Task statement:
The answer should be an exact repeat of the stretch of material below from the line containing "# Reading a" through the line containing "structure tokens, strides".
Provided entries below:
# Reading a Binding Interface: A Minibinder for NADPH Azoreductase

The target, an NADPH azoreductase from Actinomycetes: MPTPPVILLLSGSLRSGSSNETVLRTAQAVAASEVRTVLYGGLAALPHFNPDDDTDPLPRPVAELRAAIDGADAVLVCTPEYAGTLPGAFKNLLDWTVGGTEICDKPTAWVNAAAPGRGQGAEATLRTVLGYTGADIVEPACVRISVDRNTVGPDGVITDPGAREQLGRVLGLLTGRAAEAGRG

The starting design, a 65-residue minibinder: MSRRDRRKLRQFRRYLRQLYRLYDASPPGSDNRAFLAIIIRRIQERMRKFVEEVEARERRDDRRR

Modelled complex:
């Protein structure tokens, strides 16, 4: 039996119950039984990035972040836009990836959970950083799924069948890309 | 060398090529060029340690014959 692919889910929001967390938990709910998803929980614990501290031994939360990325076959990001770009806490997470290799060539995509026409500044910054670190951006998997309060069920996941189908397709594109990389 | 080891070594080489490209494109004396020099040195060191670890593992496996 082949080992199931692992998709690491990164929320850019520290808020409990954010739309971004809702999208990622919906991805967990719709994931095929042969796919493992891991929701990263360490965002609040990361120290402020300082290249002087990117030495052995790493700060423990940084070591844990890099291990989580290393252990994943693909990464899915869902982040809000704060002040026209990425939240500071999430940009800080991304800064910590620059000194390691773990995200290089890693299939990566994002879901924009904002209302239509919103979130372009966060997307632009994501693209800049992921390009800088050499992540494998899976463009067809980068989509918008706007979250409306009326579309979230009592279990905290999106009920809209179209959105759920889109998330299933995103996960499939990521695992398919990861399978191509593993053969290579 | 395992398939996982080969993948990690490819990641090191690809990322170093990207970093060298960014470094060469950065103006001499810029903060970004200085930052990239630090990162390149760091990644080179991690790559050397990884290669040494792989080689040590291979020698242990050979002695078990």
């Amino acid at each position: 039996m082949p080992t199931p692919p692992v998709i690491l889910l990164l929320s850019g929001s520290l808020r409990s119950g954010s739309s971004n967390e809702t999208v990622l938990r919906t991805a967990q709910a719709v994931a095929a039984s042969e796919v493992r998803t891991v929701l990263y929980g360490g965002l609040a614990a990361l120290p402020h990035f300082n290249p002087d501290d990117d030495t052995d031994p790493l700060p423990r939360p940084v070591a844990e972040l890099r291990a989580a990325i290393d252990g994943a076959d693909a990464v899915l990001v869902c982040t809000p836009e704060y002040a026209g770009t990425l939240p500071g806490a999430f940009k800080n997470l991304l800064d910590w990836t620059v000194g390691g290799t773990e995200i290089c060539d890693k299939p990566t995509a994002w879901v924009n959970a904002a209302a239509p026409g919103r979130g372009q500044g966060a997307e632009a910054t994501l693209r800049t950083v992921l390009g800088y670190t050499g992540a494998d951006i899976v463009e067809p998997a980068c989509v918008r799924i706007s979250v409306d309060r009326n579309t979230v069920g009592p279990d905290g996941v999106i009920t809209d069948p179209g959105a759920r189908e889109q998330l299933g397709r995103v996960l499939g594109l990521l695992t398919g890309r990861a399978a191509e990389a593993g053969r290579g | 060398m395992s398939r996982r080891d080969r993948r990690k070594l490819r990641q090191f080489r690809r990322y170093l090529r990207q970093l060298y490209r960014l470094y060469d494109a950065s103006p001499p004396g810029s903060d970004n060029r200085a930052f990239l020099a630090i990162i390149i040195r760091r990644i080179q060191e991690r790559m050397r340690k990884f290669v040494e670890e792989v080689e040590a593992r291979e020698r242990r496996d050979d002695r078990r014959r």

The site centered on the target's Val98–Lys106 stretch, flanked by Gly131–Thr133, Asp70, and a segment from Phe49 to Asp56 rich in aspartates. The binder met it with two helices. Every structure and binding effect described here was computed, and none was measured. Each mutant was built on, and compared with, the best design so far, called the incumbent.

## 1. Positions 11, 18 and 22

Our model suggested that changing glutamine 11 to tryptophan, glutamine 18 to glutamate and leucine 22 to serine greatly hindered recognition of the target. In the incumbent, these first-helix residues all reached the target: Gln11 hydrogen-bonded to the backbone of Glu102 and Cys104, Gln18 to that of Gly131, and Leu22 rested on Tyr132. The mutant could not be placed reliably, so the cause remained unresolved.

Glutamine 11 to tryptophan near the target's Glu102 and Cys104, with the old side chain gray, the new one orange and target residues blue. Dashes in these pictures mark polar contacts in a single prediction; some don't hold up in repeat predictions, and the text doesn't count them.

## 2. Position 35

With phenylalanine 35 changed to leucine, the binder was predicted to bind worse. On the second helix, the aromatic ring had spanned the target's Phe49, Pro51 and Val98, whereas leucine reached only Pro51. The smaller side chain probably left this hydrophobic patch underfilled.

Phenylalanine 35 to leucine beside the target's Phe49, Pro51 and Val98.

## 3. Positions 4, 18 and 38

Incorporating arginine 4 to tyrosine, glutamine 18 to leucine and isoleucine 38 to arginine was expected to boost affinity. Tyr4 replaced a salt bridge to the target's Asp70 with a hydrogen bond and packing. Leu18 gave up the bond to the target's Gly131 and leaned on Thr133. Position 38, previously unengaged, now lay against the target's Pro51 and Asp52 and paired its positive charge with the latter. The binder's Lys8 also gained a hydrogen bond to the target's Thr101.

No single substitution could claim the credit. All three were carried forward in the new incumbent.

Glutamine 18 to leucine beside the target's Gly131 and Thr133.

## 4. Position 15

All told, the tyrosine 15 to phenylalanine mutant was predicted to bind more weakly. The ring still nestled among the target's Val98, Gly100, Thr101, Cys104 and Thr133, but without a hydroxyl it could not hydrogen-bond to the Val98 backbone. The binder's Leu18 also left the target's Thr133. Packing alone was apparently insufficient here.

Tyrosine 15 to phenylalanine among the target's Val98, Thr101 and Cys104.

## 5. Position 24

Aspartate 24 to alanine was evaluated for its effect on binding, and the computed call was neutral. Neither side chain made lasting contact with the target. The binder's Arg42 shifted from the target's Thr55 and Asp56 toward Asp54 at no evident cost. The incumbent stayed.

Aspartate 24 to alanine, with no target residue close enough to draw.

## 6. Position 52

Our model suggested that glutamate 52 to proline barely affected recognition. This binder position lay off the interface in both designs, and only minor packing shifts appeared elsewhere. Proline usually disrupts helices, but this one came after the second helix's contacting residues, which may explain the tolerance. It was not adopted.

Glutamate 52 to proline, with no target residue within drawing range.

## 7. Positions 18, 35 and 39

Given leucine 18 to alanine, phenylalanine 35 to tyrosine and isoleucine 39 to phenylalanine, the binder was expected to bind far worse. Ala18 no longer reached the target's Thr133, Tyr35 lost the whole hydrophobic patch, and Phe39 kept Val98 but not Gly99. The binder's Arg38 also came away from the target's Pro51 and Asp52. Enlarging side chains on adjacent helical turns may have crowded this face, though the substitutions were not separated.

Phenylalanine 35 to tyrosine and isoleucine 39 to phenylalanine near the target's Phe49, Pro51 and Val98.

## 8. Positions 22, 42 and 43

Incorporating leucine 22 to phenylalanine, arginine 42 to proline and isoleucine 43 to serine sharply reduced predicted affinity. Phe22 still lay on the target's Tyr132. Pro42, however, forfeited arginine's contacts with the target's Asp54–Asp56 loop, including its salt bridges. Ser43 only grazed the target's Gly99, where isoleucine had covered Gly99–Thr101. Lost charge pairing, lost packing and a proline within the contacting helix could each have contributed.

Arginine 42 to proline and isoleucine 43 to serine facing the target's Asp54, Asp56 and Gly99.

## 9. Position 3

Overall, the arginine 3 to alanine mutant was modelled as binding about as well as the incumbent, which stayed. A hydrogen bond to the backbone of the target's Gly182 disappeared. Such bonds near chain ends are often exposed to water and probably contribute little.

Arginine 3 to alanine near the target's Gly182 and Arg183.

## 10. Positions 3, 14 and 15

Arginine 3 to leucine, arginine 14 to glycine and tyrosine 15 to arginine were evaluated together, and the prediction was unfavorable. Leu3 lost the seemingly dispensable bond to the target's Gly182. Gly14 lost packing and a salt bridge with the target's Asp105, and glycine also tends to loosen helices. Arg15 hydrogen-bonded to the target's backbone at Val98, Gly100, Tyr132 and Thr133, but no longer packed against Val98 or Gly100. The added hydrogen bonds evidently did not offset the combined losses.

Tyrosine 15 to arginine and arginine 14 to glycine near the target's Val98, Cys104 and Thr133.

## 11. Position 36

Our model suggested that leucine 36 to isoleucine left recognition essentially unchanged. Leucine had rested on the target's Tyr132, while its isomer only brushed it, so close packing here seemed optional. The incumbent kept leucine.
End of Provided entries.
Provided entries below:
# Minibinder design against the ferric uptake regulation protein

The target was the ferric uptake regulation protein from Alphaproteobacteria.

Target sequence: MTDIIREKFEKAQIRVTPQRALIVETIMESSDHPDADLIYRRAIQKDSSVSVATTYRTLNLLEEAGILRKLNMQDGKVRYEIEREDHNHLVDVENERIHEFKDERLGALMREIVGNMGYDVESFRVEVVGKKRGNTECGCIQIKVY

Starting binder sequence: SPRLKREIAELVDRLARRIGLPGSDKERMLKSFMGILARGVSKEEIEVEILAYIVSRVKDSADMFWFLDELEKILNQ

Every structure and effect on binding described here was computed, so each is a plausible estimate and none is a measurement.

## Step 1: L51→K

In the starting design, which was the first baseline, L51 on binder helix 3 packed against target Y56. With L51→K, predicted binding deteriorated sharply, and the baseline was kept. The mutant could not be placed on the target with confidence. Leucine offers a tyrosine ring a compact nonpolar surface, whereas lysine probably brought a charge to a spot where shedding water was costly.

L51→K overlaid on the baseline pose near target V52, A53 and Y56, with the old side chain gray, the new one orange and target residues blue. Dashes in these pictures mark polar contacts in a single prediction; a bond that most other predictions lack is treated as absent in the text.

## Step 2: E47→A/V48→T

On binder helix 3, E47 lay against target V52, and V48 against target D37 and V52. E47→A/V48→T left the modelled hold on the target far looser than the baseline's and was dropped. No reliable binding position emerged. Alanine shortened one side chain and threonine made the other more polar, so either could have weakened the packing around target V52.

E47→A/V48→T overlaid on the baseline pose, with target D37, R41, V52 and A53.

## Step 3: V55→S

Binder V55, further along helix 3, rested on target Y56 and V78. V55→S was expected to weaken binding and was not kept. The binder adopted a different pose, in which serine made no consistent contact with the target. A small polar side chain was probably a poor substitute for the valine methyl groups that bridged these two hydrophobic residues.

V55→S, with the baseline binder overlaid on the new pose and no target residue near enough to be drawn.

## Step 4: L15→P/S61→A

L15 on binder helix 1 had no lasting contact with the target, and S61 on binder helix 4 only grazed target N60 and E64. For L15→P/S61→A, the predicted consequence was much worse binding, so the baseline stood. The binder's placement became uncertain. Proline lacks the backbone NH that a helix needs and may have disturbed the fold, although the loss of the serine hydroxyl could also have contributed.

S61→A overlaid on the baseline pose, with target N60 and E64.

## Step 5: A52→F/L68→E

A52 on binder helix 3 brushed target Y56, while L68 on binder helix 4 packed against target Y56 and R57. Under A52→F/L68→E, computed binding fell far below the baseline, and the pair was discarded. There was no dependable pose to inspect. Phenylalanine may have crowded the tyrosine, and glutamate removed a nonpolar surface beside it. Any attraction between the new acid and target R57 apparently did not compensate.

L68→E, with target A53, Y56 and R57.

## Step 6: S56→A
End of Provided entries.
Response to the task:
# Reading a Binding Interface: A Minibinder for NADPH Azoreductase

The target, an NADPH azoreductase from Actinomycetes: MPTPPVILLLSGSLRSGSSNETVLRTAQAVAASEVRTVLYGGLAALPHFNPDDDTDPLPRPVAELRAAIDGADAVLVCTPEYAGTLPGAFKNLLDWTVGGTEICDKPTAWVNAAAPGRGQGAEATLRTVLGYTGADIVEPACVRISVDRNTVGPDGVITDPGAREQLGRVLGLLTGRAAEAGRG

The starting design, a 65-residue minibinder: MSRRDRRKLRQFRRYLRQLYRLYDASPPGSDNRAFLAIIIRRIQERMRKFVEEVEARERRDDRRR

Modelled complex:
């Protein structure tokens, strides 16, 4: 039996119950039984990035972040836009990836959970950083799924069948890309 | 060398090529060029340690014959 692919889910929001967390938990709910998803929980614990501290031994939360990325076959990001770009806490997470290799060539995509026409500044910054670190951006998997309060069920996941189908397709594109990389 | 080891070594080489490209494109004396020099040195060191670890593992496996 082949080992199931692992998709690491990164929320850019520290808020409990954010739309971004809702999208990622919906991805967990719709994931095929042969796919493992891991929701990263360490965002609040990361120290402020300082290249002087990117030495052995790493700060423990940084070591844990890099291990989580290393252990994943693909990464899915869902982040809000704060002040026209990425939240500071999430940009800080991304800064910590620059000194390691773990995200290089890693299939990566994002879901924009904002209302239509919103979130372009966060997307632009994501693209800049992921390009800088050499992540494998899976463009067809980068989509918008706007979250409306009326579309979230009592279990905290999106009920809209179209959105759920889109998330299933995103996960499939990521695992398919990861399978191509593993053969290579 | 395992398939996982080969993948990690490819990641090191690809990322170093990207970093060298960014470094060469950065103006001499810029903060970004200085930052990239630090990162390149760091990644080179991690790559050397990884290669040494792989080689040590291979020698242990050979002695078990």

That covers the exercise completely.